===== DATA FOR REVIEW
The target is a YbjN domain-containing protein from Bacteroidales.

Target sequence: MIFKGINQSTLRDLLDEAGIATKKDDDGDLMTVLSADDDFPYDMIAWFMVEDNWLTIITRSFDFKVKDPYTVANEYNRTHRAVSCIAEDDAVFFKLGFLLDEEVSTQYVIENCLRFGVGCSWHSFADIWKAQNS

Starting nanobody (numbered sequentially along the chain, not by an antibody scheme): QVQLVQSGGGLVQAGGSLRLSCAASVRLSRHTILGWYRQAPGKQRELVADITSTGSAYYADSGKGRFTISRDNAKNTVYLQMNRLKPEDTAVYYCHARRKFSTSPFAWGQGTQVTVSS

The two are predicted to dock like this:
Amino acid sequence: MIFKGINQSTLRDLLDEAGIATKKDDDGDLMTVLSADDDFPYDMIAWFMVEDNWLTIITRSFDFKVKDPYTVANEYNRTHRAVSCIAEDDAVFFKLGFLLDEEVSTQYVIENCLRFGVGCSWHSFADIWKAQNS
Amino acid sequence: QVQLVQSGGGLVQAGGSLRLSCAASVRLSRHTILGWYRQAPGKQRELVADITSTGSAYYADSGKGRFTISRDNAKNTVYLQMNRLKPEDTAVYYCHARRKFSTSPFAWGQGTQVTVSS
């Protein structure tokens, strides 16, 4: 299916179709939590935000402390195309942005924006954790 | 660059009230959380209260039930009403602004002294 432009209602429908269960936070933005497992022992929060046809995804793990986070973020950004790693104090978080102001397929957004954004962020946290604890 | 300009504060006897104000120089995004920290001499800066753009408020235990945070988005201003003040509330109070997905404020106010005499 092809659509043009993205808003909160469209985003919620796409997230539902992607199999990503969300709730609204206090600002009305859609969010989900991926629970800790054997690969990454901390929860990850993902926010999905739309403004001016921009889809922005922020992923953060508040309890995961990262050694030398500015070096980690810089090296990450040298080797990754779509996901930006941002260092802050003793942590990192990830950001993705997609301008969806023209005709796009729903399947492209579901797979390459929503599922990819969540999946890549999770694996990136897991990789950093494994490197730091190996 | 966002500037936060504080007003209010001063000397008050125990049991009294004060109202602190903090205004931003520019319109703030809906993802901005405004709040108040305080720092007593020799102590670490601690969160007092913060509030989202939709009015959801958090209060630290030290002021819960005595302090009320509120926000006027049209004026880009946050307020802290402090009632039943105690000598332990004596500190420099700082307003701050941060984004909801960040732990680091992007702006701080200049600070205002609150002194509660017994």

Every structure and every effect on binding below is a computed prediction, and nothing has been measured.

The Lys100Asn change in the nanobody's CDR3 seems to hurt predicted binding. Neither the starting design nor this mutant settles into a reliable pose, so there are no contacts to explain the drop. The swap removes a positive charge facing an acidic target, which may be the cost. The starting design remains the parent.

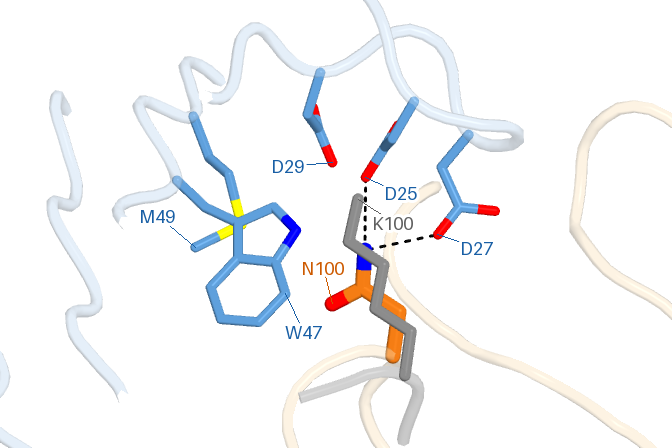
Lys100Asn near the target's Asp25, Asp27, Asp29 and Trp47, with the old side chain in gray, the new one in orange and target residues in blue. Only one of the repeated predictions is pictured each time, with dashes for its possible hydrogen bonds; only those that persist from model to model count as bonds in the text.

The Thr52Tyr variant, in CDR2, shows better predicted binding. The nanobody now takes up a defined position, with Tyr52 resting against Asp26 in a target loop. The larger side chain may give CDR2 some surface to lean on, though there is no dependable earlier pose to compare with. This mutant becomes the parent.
==========
Print all records word for word, no images.

The target is a YbjN domain-containing protein from Bacteroidales.

Target sequence: MIFKGINQSTLRDLLDEAGIATKKDDDGDLMTVLSADDDFPYDMIAWFMVEDNWLTIITRSFDFKVKDPYTVANEYNRTHRAVSCIAEDDAVFFKLGFLLDEEVSTQYVIENCLRFGVGCSWHSFADIWKAQNS

Starting nanobody (numbered sequentially along the chain, not by an antibody scheme): QVQLVQSGGGLVQAGGSLRLSCAASVRLSRHTILGWYRQAPGKQRELVADITSTGSAYYADSGKGRFTISRDNAKNTVYLQMNRLKPEDTAVYYCHARRKFSTSPFAWGQGTQVTVSS

The two are predicted to dock like this:
Amino acid sequence: MIFKGINQSTLRDLLDEAGIATKKDDDGDLMTVLSADDDFPYDMIAWFMVEDNWLTIITRSFDFKVKDPYTVANEYNRTHRAVSCIAEDDAVFFKLGFLLDEEVSTQYVIENCLRFGVGCSWHSFADIWKAQNS
Amino acid sequence: QVQLVQSGGGLVQAGGSLRLSCAASVRLSRHTILGWYRQAPGKQRELVADITSTGSAYYADSGKGRFTISRDNAKNTVYLQMNRLKPEDTAVYYCHARRKFSTSPFAWGQGTQVTVSS
């Protein structure tokens, strides 16, 4: 299916179709939590935000402390195309942005924006954790 | 660059009230959380209260039930009403602004002294 432009209602429908269960936070933005497992022992929060046809995804793990986070973020950004790693104090978080102001397929957004954004962020946290604890 | 300009504060006897104000120089995004920290001499800066753009408020235990945070988005201003003040509330109070997905404020106010005499 092809659509043009993205808003909160469209985003919620796409997230539902992607199999990503969300709730609204206090600002009305859609969010989900991926629970800790054997690969990454901390929860990850993902926010999905739309403004001016921009889809922005922020992923953060508040309890995961990262050694030398500015070096980690810089090296990450040298080797990754779509996901930006941002260092802050003793942590990192990830950001993705997609301008969806023209005709796009729903399947492209579901797979390459929503599922990819969540999946890549999770694996990136897991990789950093494994490197730091190996 | 966002500037936060504080007003209010001063000397008050125990049991009294004060109202602190903090205004931003520019319109703030809906993802901005405004709040108040305080720092007593020799102590670490601690969160007092913060509030989202939709009015959801958090209060630290030290002021819960005595302090009320509120926000006027049209004026880009946050307020802290402090009632039943105690000598332990004596500190420099700082307003701050941060984004909801960040732990680091992007702006701080200049600070205002609150002194509660017994």

Every structure and every effect on binding below is a computed prediction, and nothing has been measured.

The Lys100Asn change in the nanobody's CDR3 seems to hurt predicted binding. Neither the starting design nor this mutant settles into a reliable pose, so there are no contacts to explain the drop. The swap removes a positive charge facing an acidic target, which may be the cost. The starting design remains the parent.

Lys100Asn near the target's Asp25, Asp27, Asp29 and Trp47, with the old side chain in gray, the new one in orange and target residues in blue. Only one of the repeated predictions is pictured each time, with dashes for its possible hydrogen bonds; only those that persist from model to model count as bonds in the text.

The Thr52Tyr variant, in CDR2, shows better predicted binding. The nanobody now takes up a defined position, with Tyr52 resting against Asp26 in a target loop. The larger side chain may give CDR2 some surface to lean on, though there is no dependable earlier pose to compare with. This mutant becomes the parent.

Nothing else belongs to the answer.